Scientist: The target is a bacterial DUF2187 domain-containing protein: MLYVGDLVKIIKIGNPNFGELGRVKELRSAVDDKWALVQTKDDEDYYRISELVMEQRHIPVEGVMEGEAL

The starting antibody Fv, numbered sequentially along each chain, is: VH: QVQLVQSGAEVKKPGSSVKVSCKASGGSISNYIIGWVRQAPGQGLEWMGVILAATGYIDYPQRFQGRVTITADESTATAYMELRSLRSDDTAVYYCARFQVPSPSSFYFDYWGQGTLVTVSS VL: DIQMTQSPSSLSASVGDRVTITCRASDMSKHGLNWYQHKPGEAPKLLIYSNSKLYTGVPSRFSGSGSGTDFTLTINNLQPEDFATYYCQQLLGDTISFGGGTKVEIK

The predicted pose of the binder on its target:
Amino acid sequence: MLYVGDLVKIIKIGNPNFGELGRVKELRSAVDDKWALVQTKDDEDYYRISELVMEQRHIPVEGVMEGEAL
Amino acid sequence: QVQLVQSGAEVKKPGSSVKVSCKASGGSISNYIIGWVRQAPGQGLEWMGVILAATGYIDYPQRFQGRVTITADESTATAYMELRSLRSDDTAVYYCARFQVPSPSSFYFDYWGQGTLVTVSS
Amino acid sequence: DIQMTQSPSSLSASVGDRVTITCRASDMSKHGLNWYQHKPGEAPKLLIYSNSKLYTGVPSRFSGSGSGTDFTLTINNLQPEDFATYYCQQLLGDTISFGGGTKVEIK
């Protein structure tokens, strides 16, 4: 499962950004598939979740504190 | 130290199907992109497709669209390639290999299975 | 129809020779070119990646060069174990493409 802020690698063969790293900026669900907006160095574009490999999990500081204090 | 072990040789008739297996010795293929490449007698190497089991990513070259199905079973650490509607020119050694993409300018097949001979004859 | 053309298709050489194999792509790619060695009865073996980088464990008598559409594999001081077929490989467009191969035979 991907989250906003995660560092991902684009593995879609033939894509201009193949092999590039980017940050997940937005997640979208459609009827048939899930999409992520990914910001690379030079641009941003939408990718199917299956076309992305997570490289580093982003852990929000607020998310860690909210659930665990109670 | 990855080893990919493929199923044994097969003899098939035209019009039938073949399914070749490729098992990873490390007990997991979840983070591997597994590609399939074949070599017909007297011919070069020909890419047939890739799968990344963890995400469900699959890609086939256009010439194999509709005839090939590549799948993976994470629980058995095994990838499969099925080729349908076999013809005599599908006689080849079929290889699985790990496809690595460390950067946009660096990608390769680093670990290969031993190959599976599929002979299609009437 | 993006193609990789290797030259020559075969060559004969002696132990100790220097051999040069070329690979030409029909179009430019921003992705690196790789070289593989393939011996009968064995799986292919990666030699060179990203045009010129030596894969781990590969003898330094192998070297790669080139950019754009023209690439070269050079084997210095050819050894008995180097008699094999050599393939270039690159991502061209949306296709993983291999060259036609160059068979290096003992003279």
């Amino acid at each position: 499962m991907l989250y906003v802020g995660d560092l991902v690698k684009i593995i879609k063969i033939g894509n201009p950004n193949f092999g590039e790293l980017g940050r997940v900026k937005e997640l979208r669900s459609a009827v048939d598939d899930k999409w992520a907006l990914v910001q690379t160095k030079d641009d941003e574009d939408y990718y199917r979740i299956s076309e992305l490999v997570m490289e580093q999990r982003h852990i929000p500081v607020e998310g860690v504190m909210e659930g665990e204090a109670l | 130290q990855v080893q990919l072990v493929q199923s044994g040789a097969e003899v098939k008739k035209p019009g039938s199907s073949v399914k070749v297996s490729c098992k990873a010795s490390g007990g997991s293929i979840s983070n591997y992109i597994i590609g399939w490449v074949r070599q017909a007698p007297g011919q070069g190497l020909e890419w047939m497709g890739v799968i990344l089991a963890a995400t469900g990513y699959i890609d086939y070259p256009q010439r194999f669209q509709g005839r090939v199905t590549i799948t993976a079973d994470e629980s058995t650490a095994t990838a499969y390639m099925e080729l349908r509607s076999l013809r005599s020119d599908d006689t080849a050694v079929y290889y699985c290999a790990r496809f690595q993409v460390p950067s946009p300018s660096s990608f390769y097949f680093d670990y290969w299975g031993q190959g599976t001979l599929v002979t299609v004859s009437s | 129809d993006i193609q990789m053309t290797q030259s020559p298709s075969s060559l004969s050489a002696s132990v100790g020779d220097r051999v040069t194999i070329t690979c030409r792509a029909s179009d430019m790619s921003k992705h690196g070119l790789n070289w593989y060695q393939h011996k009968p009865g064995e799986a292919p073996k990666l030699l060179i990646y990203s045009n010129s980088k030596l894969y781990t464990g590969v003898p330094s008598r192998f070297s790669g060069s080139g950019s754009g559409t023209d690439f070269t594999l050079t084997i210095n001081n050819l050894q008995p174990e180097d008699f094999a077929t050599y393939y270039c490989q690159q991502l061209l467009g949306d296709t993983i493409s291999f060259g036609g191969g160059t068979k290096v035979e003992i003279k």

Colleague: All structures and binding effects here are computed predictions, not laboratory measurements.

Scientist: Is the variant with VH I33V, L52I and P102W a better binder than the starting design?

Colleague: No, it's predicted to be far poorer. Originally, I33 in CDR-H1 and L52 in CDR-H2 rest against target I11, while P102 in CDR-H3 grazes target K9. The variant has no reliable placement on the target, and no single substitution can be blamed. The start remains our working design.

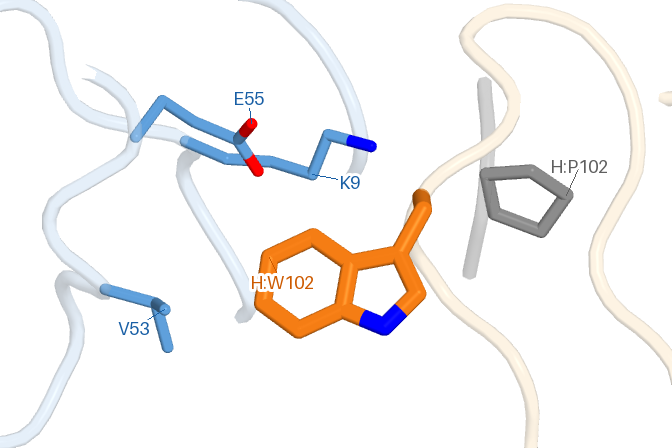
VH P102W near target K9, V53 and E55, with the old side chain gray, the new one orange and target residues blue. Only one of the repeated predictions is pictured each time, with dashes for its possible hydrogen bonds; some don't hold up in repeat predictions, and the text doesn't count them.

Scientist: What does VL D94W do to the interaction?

----------------

◆ **EXERCISE AIM**
Only a number is required here: the count of lines in these entries that hold "with".

◆ **RESPONSE AREA**
2